Pada masa Rasulullah, thagut adalah berhala-berhala yang disembah di seputar Ka’bah. Kini, thagut telah berubah wajah tapi hakikatnya sama menjadi ideologi-ideologi yang bersumber pada filsafat materialisme yang mengingkari kedaulatan Allah SWT, beserta segenap turunannya berupa sistem hukum, politik, ekonomi, sosial dan budaya. Islam memerdekakan manusia pula dari penghambaan kepada materi, kepada ambisi pribadi dan kepada hal-hal duniawi menuju kepada penghambaan Allah. Inilah kemerdekaan hakiki dalam pandangan Islam. 

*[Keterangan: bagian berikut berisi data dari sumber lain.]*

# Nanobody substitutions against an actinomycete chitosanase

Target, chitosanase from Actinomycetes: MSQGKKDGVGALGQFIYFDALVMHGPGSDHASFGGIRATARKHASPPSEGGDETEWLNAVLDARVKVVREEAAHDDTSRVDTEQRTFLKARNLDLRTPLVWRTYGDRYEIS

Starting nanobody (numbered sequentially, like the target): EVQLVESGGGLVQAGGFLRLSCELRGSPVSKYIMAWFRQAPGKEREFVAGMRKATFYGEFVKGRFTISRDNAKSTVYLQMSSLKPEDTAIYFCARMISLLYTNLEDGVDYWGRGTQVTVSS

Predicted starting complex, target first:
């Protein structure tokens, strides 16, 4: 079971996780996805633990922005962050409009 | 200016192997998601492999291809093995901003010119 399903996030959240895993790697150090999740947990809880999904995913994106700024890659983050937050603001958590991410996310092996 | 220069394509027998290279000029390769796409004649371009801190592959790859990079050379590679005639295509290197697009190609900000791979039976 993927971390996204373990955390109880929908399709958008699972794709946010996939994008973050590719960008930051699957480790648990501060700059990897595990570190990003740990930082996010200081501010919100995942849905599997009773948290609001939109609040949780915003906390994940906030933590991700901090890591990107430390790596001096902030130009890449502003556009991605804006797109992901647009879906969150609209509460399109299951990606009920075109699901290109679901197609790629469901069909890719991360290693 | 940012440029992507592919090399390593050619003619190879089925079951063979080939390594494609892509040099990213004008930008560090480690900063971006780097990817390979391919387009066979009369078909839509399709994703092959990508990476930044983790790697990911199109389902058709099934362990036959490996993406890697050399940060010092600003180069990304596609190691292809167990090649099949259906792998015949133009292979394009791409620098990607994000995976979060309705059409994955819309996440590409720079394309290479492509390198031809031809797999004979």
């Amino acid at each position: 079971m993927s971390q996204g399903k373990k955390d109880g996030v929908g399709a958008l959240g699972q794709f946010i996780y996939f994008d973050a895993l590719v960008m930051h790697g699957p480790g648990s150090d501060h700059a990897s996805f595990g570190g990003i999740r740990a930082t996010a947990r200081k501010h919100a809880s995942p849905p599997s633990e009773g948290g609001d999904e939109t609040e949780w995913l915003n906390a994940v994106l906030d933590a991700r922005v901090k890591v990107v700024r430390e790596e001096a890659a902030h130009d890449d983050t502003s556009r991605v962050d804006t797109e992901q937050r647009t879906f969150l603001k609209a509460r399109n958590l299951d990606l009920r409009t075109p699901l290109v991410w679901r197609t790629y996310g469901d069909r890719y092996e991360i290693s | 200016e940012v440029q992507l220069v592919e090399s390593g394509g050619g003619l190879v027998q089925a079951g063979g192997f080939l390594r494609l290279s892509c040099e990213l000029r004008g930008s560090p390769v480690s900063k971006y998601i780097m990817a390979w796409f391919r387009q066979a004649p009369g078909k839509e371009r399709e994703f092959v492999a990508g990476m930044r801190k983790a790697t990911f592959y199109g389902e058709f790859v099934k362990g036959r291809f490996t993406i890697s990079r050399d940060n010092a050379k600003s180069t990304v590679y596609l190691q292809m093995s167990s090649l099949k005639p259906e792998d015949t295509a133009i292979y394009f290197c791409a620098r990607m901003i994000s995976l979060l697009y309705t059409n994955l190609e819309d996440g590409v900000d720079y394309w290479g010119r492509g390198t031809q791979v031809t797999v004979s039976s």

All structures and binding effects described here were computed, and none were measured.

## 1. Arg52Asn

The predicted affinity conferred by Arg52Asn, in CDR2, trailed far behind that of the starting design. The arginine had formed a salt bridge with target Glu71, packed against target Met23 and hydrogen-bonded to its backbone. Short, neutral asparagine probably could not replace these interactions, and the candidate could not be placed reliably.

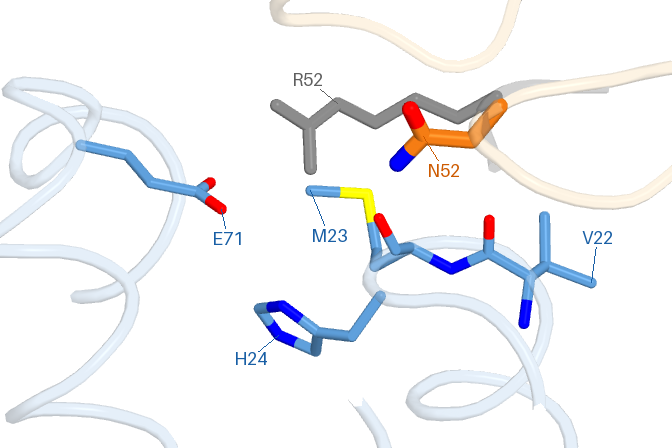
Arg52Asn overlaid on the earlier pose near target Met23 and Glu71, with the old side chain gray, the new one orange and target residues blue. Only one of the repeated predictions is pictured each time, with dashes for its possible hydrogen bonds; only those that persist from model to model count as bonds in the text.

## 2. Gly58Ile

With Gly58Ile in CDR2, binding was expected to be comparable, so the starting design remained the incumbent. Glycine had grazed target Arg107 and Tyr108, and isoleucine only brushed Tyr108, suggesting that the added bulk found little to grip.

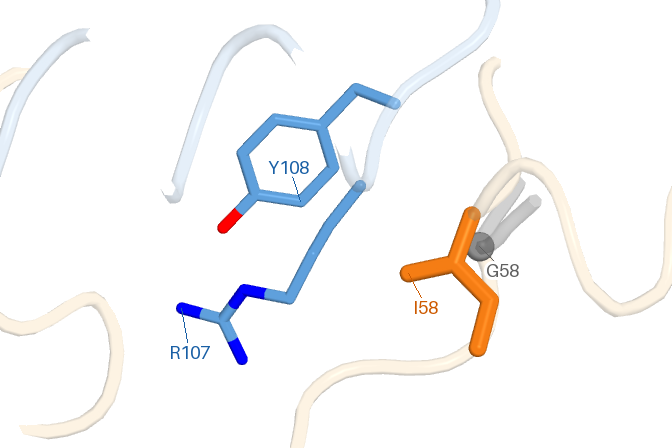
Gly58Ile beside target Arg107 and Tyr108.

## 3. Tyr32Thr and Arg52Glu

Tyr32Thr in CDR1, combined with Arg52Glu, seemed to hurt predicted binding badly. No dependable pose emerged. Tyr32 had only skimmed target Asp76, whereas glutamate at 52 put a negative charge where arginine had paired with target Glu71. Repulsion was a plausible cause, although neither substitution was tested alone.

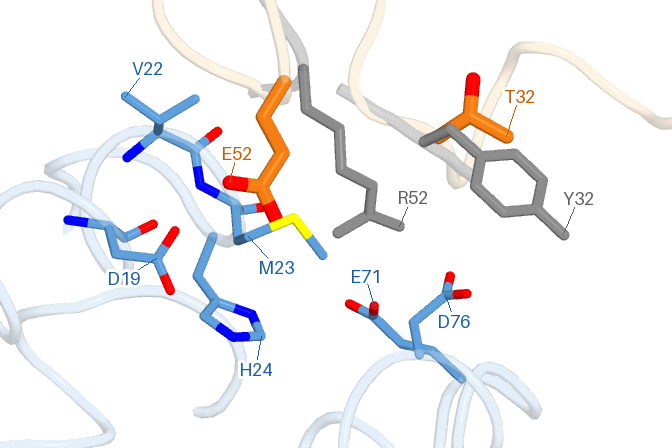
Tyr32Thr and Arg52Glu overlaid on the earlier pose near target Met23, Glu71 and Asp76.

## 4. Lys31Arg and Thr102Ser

Jadi, seseorang dan suatu masyarakat baru bisa dikatakan telah benar-benar merdeka, ketika ia bisa tunduk sepenuhnya kepada seluruh perintah dan larangan Allah SWT serta melepaskan diri dari belenggu sistem yang bertentangan dengan nilai-nilai tauhid seraya menegakkan syari’at Islam. Kemerdekaan hakiki ada dalam penerapan sistem hukum Islam secara total.